According to Moscow, the offensive is revenge against an attack by Kiev on New Year’s Eve that killed 89 Russian reservists in Makiivka, a city adjacent to Donetsk – capital of the homonymous province under control of Russian separatists since 2014. The count could not be verified. independently by news agencies, and Ukraine has not yet commented on the case.
According to the Ukrainian army, at least two people died in attacks at dawn in Kharkiv, located 450 km from the capital Kiev, and in the province of Donetsk, in the east – where nine missile impacts were recorded in the last few hours.
Explosions were still heard in the virtually deserted streets of Bakhmut, a city also in the east that today is one of the most intense battlegrounds, and in the city of Zaporizia, capital of the homonymous region, in the south.
Meanwhile, Kiev, which had rejected the truce as mere military diversion, bombed two Moscow-controlled thermoelectric power plants in the towns of Zuhres and Novyi Svit, also in Donetsk. According to information from the official Russian news agency Tass, the attack on Novyi Svit resulted in the death of a woman, whose body was removed from the wreckage.
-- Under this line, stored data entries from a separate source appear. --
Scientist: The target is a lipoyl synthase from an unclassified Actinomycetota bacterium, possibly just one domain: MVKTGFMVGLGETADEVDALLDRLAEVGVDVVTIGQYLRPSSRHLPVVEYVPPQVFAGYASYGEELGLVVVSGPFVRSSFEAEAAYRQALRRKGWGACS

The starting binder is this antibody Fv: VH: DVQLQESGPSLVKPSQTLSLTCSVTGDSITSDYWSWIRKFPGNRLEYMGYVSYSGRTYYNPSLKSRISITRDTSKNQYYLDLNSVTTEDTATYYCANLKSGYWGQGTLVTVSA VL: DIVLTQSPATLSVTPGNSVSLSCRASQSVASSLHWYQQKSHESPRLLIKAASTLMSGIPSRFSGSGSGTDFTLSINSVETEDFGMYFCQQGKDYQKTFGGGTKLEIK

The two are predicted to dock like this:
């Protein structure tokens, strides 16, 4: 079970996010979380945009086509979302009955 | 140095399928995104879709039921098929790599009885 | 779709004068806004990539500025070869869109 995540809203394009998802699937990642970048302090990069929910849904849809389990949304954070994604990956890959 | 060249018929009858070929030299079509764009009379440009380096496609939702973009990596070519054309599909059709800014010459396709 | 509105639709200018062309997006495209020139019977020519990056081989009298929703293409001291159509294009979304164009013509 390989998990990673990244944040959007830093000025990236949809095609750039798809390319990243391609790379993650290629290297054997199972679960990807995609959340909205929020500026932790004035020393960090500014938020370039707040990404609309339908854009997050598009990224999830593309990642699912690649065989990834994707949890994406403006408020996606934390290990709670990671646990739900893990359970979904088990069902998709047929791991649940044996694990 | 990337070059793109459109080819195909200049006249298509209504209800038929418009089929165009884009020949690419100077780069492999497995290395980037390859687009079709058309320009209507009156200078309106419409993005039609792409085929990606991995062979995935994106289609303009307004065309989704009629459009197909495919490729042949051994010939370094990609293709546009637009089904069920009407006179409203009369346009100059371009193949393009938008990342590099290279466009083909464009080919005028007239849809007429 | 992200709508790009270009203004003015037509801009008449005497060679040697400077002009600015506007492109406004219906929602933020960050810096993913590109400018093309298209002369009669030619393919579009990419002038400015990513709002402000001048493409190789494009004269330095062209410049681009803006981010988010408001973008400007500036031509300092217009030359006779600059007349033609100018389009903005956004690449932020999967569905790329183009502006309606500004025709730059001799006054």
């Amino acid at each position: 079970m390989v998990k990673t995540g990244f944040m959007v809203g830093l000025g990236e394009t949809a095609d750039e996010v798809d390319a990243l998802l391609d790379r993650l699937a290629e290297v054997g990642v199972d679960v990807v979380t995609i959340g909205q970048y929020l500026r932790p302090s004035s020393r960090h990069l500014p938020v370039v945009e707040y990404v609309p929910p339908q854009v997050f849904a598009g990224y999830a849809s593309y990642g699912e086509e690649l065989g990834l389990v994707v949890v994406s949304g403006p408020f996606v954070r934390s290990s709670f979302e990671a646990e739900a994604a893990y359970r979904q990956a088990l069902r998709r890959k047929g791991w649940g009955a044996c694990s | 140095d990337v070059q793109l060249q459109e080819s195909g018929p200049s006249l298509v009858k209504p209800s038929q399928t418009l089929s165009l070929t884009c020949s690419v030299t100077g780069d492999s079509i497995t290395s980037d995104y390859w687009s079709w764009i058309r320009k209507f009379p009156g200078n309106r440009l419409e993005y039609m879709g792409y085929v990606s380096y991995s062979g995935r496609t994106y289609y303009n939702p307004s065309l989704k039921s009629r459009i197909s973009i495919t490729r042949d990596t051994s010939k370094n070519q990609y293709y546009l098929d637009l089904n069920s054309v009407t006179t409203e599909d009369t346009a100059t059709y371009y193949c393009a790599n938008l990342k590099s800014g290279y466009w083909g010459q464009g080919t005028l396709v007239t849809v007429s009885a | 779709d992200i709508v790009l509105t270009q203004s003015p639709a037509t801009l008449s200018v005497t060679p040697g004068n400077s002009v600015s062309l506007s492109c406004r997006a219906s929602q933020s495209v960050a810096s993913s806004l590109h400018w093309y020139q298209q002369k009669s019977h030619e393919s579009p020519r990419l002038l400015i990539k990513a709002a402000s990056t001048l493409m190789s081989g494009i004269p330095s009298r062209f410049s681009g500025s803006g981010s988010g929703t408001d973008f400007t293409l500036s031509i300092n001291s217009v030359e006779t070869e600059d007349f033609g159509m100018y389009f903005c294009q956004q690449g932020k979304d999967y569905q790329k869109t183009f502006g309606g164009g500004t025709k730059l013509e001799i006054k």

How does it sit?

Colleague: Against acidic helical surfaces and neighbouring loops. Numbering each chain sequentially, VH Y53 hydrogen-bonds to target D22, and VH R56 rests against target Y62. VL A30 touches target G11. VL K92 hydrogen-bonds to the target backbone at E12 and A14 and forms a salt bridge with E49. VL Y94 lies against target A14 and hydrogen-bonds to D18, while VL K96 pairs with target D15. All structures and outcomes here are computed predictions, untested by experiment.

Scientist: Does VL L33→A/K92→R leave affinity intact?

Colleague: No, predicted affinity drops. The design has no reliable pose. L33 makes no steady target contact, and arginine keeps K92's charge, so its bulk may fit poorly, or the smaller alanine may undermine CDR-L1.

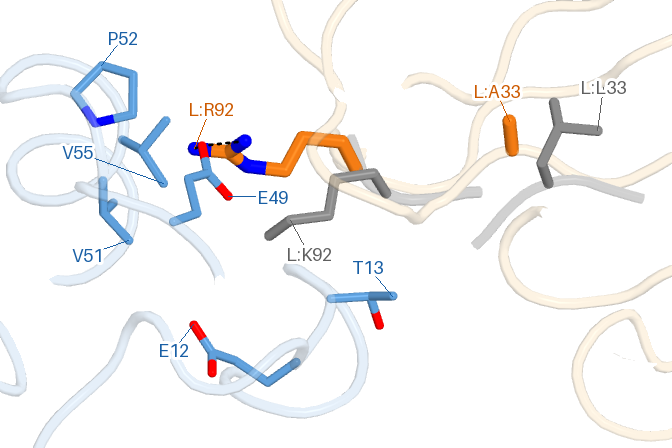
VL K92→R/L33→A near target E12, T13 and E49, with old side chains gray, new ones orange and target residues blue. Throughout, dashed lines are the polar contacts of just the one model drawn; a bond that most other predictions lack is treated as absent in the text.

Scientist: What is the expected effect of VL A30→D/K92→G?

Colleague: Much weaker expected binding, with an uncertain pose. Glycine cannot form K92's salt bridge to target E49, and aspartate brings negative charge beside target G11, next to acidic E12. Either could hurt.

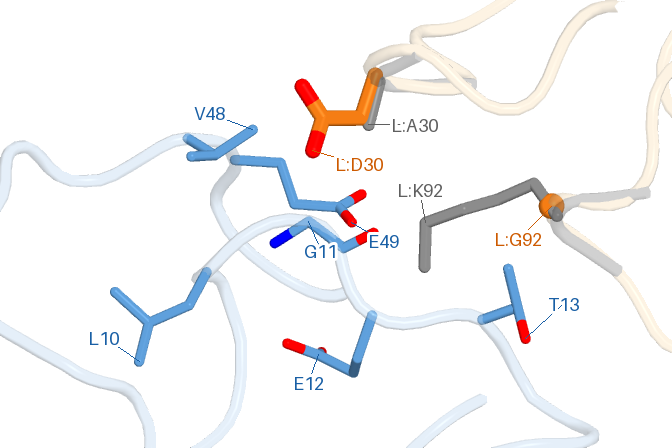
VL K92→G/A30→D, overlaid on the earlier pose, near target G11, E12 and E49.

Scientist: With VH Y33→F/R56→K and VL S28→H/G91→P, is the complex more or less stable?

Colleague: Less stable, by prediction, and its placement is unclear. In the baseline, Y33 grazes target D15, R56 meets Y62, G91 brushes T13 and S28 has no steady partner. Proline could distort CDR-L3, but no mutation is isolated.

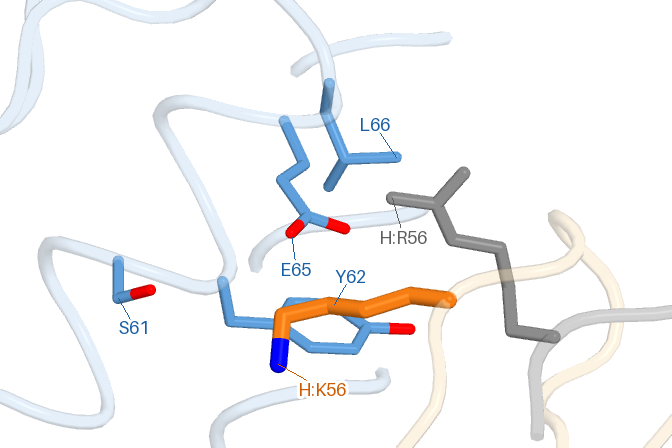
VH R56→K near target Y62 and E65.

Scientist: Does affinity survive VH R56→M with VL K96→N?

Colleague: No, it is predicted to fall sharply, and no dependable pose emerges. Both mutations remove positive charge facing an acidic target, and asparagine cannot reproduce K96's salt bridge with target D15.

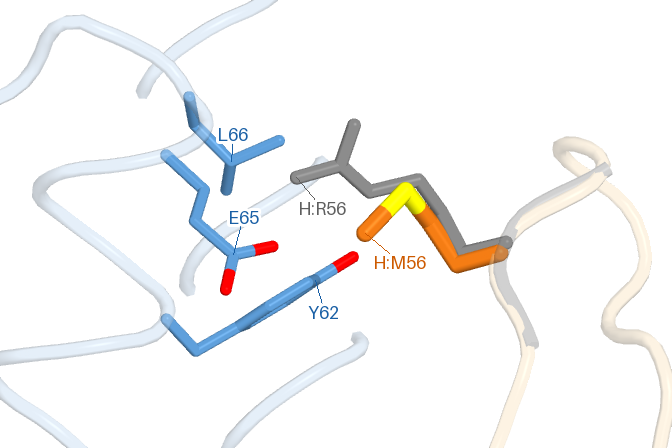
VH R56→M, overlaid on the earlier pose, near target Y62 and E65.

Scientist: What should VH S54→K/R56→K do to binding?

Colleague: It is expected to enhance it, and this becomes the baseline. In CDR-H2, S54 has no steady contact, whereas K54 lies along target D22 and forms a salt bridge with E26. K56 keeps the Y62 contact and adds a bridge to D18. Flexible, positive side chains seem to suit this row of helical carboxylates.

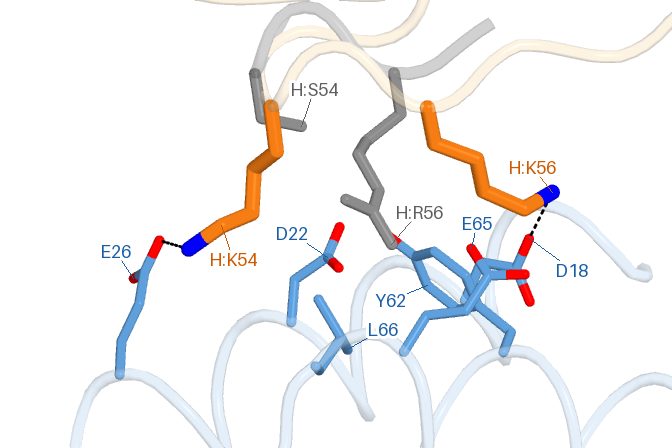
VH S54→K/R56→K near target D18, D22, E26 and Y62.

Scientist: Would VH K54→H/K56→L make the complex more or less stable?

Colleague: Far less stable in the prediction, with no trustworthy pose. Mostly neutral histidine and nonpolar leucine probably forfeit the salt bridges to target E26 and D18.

Lugansk Governor Serhiy Haidai said on TV that the region is the scene of intense fighting, and that Russian forces had used their most combat-ready units and heavy equipment in the town of Kriminna, which they occupy, which he said means that the Russians are gradually retreating in the region. With nighttime temperatures dropping as low as -17°C, he added that combat would soon escalate as the ice meant it was easier to move heavy equipment.
Started at 11 am on Friday (6) local time in Kiev, and ended at 11 pm on Saturday (7), the ceasefire announced by Russia was aimed at celebrating the Christmas of the Orthodox Church, celebrated according to the old Julian calendar in Saturday (7). The proposal came from one of Putin’s most influential allies, Russia’s church patriarch Cyril.
Kiev follows its own Orthodox denomination, born out of a schism tempered by the dispute between the countries in 2019. This year, it allowed Christmas to be celebrated on December 25th. Even so, part of the population respected the original tradition, attending churches and cathedrals en masse.